__WHAT THE TASK ASKS__: Your copy should begin with the line containing "V to F at 33, overlaid", end with the line containing "## Variant 4: positions 54, 96 and 101", match the listing below exactly, and contain no pictures.
^^^^^^^^
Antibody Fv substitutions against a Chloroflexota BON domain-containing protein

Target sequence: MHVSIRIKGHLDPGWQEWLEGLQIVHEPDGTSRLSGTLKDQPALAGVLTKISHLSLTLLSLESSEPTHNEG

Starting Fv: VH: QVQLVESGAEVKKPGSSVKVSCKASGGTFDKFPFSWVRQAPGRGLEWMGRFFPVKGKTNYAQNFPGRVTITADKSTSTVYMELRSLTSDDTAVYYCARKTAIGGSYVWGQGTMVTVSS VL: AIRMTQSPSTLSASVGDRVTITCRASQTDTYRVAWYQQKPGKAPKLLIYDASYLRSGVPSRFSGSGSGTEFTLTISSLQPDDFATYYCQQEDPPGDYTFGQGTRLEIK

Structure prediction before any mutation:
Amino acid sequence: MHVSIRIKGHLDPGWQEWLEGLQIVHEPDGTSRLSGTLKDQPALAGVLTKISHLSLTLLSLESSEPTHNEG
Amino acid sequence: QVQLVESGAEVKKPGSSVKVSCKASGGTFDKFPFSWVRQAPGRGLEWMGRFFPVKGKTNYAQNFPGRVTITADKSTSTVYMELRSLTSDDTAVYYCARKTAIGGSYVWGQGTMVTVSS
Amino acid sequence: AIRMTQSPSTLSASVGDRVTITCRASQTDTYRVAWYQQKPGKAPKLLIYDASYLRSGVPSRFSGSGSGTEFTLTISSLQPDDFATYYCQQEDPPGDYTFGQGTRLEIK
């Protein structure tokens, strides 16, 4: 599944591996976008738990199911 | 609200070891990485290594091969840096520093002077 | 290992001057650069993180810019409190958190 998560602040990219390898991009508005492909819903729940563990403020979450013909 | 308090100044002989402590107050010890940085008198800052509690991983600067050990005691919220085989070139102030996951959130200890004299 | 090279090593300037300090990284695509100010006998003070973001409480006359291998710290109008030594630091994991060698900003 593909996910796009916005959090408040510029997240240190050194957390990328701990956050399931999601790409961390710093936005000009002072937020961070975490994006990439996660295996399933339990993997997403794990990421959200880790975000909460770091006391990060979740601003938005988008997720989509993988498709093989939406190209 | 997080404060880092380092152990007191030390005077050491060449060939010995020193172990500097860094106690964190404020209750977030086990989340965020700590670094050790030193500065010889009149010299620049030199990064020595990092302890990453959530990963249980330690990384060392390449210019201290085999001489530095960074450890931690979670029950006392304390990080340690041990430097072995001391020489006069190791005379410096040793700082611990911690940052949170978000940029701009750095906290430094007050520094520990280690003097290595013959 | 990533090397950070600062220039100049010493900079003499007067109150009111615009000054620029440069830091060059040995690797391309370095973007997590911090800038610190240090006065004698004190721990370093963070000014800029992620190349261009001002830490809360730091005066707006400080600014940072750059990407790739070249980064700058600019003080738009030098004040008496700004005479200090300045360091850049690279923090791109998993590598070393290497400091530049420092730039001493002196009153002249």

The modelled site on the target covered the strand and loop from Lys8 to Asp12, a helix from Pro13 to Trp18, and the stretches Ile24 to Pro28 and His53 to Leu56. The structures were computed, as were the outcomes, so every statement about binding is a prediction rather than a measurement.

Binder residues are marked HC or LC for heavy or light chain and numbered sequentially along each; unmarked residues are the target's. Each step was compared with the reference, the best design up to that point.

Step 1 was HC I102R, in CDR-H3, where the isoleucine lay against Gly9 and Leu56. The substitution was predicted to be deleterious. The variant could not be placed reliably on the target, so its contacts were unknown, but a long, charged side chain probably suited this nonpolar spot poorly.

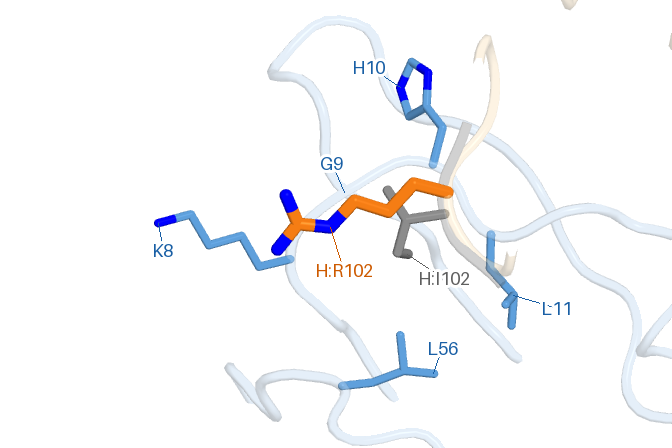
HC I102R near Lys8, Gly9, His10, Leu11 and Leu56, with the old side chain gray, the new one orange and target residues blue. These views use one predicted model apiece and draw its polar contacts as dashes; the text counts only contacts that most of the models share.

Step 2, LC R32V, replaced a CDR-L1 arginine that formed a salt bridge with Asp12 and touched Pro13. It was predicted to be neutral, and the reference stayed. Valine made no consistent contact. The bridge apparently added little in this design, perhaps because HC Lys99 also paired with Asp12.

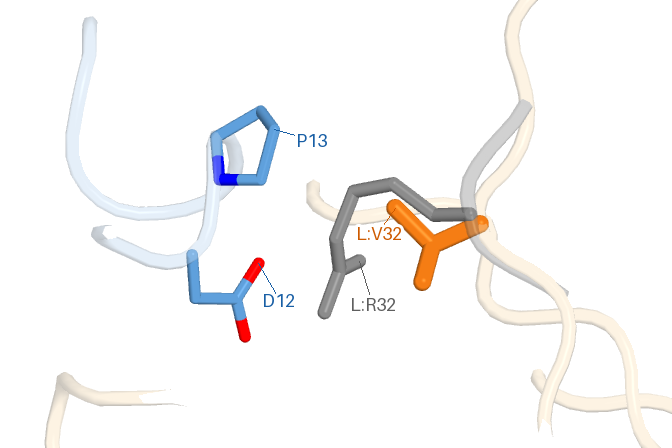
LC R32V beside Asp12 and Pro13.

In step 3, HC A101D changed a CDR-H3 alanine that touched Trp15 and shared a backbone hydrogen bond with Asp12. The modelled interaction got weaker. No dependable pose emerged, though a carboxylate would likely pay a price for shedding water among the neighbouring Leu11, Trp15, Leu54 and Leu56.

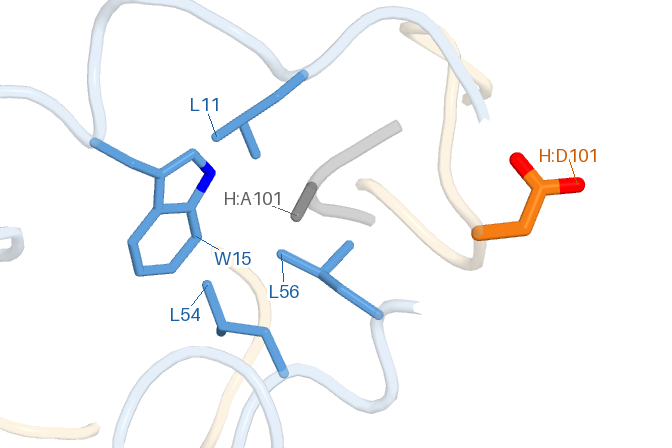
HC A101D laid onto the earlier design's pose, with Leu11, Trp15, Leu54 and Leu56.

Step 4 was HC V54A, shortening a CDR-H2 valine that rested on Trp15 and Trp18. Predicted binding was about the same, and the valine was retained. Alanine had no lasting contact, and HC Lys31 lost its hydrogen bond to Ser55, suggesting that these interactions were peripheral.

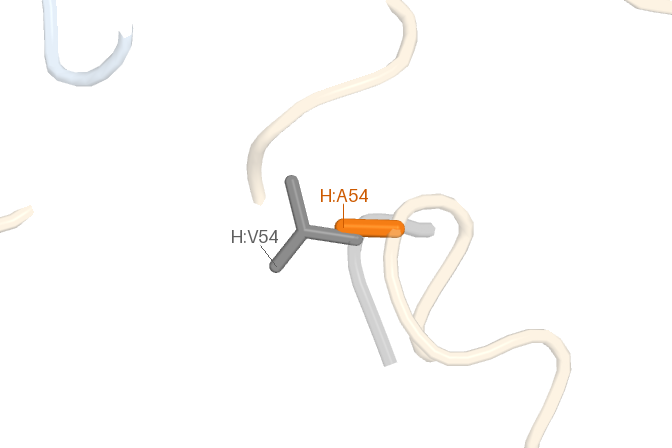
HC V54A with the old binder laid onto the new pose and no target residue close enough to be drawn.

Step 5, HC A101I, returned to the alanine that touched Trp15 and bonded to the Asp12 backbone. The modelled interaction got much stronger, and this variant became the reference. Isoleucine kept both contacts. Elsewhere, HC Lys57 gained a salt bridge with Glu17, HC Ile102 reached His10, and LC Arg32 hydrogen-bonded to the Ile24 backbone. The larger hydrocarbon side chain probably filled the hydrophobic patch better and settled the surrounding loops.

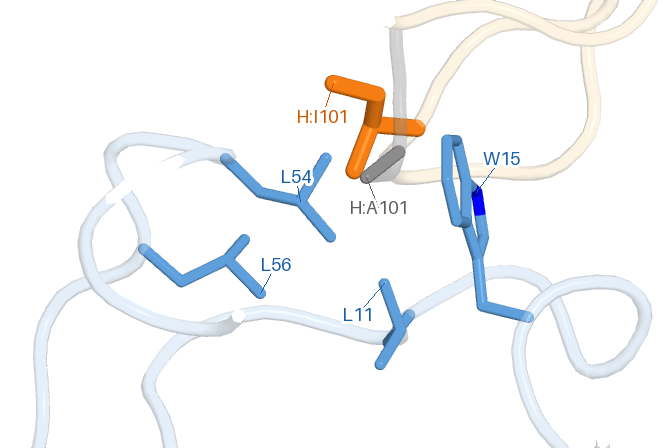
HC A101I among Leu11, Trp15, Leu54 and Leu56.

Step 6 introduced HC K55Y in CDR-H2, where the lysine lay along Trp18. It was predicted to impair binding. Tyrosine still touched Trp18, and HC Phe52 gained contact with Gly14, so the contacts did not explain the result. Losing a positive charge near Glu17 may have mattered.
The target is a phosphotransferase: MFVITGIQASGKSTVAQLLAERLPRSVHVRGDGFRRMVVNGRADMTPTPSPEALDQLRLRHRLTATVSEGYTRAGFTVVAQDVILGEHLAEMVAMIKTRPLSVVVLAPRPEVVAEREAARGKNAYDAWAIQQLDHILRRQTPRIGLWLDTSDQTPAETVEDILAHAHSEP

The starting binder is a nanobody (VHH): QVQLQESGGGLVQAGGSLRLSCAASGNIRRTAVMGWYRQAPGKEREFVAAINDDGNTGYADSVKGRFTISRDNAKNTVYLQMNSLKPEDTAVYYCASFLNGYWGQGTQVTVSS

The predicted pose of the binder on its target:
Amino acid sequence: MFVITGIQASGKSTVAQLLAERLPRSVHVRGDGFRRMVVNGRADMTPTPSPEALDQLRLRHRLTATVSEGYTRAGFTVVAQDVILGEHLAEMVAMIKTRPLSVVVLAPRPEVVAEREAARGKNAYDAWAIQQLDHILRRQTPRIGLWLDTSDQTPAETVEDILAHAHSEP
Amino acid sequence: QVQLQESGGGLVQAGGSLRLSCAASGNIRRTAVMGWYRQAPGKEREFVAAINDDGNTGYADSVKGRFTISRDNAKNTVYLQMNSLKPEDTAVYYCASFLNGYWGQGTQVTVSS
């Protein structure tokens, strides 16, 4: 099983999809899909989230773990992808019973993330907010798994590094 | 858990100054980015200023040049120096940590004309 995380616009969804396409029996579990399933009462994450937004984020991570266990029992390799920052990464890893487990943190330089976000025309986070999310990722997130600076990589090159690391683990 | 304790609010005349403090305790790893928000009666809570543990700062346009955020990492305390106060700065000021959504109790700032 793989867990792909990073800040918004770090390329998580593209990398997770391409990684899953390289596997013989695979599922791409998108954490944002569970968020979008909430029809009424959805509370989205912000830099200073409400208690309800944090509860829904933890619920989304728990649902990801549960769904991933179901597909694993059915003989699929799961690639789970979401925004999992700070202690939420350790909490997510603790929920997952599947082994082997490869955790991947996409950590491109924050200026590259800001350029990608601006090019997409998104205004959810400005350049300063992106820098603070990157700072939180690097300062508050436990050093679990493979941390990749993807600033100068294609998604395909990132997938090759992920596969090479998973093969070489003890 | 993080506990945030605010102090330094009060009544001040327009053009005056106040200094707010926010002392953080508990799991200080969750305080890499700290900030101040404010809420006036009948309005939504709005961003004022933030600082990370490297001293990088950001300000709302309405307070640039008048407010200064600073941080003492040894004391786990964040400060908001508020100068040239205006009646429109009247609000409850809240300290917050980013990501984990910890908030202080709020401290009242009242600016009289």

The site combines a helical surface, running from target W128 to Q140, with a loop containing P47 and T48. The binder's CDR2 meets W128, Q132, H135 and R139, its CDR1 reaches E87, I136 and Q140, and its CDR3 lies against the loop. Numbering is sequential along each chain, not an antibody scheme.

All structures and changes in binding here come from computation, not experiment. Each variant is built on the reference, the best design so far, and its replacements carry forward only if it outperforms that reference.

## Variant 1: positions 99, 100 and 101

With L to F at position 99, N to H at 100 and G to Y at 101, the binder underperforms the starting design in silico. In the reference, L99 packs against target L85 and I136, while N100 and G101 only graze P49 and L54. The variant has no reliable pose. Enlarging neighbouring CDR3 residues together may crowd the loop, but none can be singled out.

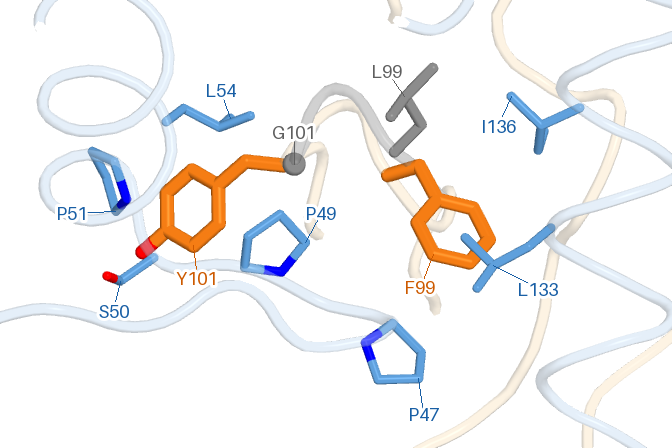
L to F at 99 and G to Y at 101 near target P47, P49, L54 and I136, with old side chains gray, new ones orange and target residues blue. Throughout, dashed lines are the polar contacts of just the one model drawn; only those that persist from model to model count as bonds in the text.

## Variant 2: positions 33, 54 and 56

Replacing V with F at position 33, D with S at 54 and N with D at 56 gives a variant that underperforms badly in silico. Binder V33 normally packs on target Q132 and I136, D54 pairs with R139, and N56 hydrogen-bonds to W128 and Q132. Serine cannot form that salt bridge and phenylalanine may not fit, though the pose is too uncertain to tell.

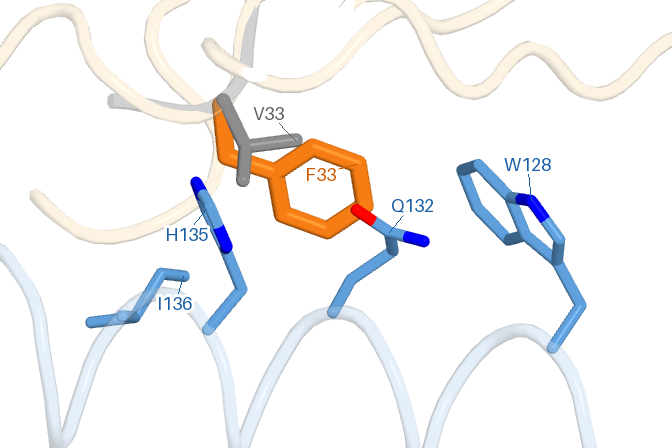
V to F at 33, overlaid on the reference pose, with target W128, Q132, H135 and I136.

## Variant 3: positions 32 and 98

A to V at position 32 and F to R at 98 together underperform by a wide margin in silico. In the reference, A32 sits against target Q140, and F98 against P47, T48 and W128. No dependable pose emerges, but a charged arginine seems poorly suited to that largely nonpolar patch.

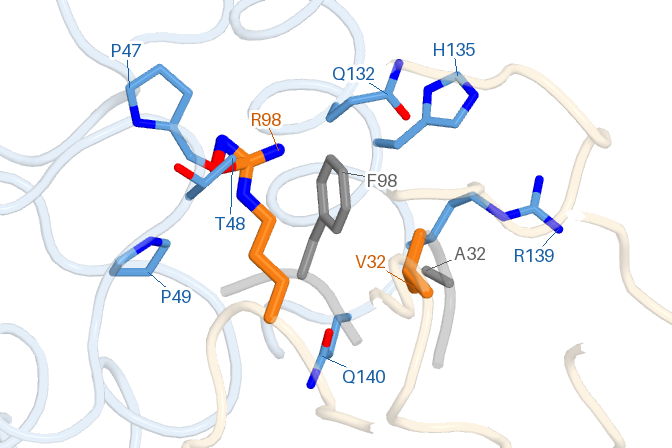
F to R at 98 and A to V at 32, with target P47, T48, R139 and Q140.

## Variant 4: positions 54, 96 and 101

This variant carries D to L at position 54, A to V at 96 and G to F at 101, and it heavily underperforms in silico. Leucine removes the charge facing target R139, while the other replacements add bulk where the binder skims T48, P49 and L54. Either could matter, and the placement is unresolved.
^^^^^^^^
__WORKED SOLUTION__:
V to F at 33, overlaid on the reference pose, with target W128, Q132, H135 and I136.

## Variant 3: positions 32 and 98

A to V at position 32 and F to R at 98 together underperform by a wide margin in silico. In the reference, A32 sits against target Q140, and F98 against P47, T48 and W128. No dependable pose emerges, but a charged arginine seems poorly suited to that largely nonpolar patch.

F to R at 98 and A to V at 32, with target P47, T48, R139 and Q140.

## Variant 4: positions 54, 96 and 101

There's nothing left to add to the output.